Look over the data below and give the number of lines containing the word "Numbering", with no other words.

┄┄┄┄┄┄┄┄┄┄┄┄┄┄┄┄┄┄┄┄

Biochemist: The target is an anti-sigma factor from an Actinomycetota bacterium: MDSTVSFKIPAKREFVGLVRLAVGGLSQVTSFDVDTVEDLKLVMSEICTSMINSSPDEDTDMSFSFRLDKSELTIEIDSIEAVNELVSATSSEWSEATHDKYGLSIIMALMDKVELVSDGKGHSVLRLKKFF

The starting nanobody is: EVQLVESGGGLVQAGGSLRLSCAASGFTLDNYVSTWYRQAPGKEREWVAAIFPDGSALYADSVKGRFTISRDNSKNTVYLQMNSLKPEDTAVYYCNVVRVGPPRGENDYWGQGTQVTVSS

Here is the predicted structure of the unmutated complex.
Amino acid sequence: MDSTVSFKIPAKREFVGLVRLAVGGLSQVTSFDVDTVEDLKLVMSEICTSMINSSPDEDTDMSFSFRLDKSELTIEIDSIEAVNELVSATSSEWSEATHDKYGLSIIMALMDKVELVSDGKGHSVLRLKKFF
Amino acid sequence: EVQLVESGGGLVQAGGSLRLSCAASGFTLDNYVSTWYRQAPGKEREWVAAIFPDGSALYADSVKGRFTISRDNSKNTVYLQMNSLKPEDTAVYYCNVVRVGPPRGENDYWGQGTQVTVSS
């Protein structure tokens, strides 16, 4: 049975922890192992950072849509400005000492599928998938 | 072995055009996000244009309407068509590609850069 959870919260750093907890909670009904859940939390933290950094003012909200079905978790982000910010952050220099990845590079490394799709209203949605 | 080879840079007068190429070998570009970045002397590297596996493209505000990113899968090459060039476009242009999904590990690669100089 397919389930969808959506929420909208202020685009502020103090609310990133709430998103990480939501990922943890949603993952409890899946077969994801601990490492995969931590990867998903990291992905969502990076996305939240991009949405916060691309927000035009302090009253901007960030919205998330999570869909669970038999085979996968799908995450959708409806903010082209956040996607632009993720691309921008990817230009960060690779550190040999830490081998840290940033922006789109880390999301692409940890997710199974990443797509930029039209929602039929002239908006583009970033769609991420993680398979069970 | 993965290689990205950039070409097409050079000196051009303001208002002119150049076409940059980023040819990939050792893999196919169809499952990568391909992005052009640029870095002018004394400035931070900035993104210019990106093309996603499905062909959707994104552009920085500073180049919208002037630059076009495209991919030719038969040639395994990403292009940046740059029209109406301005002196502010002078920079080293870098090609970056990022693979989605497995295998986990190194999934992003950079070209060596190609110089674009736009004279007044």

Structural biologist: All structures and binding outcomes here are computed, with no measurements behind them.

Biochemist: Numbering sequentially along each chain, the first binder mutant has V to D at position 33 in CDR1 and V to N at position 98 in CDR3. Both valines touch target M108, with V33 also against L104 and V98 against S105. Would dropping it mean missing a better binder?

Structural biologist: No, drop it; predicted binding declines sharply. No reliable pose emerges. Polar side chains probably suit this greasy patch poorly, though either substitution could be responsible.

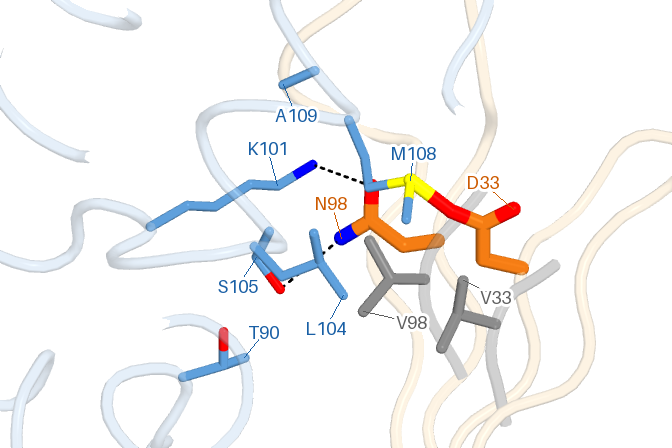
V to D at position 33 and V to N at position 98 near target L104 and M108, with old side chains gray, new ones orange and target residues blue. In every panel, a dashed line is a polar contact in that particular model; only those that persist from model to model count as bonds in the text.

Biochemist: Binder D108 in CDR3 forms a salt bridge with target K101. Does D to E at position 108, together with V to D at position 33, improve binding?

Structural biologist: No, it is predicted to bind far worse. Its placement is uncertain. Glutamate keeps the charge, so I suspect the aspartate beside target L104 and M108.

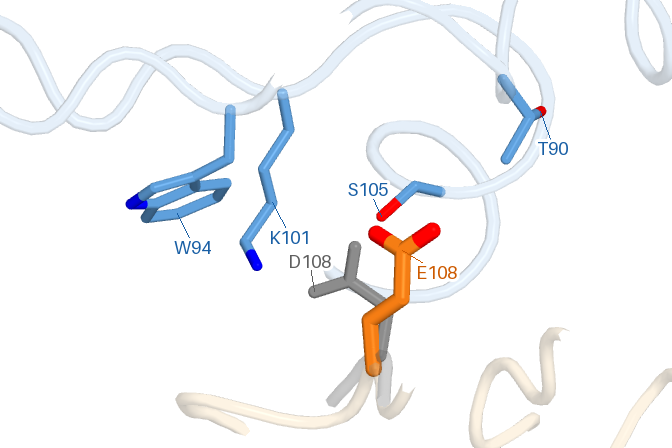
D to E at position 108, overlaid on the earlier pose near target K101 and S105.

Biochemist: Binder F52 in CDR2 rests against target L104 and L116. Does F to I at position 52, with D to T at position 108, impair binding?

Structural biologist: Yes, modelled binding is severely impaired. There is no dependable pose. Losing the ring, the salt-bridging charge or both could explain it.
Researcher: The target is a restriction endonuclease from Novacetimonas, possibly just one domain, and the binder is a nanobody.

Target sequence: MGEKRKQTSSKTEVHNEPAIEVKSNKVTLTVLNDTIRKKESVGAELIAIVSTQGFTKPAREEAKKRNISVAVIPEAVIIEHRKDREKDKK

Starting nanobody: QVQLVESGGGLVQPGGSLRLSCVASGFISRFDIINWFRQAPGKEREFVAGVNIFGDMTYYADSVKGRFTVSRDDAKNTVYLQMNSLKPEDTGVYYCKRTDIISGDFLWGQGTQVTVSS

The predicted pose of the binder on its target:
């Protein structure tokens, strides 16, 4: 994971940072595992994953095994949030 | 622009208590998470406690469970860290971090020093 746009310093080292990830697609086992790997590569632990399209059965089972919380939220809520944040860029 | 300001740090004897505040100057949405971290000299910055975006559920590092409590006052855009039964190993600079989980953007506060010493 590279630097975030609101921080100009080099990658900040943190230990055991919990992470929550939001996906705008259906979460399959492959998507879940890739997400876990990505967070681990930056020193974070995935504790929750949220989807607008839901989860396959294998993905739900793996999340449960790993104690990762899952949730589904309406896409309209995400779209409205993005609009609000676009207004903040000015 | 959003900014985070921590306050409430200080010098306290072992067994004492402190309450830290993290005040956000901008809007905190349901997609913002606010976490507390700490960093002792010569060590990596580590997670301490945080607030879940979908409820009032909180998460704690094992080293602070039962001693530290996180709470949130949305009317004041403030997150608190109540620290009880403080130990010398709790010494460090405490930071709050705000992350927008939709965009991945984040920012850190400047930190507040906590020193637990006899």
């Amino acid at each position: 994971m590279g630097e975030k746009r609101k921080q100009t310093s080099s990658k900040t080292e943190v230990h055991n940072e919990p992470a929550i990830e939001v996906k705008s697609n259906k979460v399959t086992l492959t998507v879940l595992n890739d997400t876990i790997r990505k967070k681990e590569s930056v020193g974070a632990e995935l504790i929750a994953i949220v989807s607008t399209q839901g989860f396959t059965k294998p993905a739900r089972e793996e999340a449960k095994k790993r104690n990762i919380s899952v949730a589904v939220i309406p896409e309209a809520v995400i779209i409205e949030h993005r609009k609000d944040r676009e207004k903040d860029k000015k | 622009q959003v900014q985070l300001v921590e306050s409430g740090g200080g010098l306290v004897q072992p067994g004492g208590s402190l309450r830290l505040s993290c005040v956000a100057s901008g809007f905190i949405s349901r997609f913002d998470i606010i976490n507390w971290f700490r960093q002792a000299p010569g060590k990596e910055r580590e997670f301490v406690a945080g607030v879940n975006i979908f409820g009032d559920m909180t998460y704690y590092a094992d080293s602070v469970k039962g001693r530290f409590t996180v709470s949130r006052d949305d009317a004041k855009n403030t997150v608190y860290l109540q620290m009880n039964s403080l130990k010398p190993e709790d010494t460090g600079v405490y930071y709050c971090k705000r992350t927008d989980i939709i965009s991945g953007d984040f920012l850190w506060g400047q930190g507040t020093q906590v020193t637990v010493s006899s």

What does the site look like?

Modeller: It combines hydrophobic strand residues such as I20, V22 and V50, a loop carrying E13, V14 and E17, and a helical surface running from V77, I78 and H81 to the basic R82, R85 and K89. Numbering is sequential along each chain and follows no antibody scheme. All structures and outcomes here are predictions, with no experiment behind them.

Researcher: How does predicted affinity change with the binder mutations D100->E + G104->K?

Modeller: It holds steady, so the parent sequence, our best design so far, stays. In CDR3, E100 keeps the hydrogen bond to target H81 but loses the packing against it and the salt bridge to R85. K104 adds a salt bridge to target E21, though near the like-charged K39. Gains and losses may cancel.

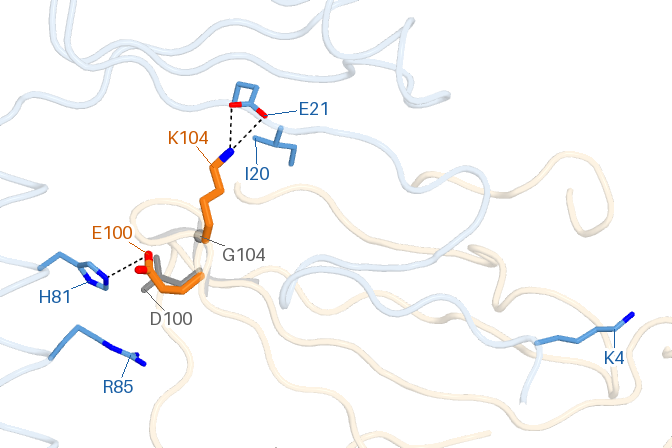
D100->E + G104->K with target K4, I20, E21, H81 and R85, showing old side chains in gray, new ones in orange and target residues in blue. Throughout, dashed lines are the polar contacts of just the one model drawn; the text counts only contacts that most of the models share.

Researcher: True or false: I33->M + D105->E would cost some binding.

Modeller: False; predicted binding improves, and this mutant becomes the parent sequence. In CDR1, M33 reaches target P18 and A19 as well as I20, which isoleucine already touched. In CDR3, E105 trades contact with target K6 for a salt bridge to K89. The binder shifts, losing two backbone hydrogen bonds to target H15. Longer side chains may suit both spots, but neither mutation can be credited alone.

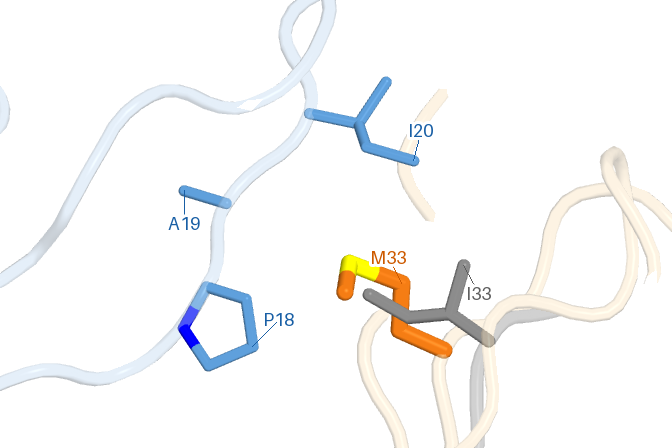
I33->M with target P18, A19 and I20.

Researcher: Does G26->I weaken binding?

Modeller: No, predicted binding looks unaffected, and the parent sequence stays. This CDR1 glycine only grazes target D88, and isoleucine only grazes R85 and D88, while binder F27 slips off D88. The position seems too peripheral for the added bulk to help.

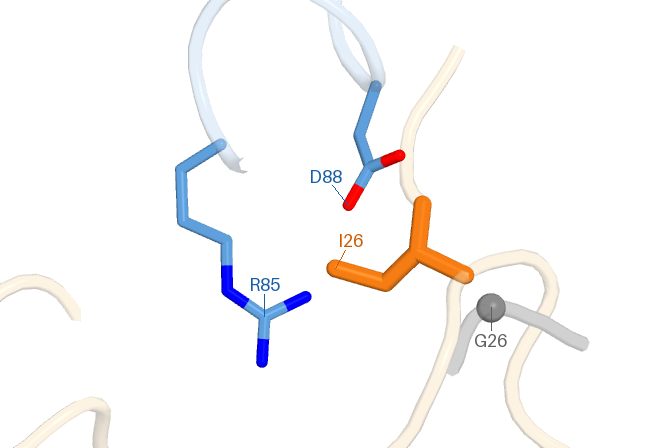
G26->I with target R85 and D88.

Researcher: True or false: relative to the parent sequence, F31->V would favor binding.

┄┄┄┄┄┄┄┄┄┄┄┄┄┄┄┄┄┄┄┄

▶ WRITTEN SOLUTION
2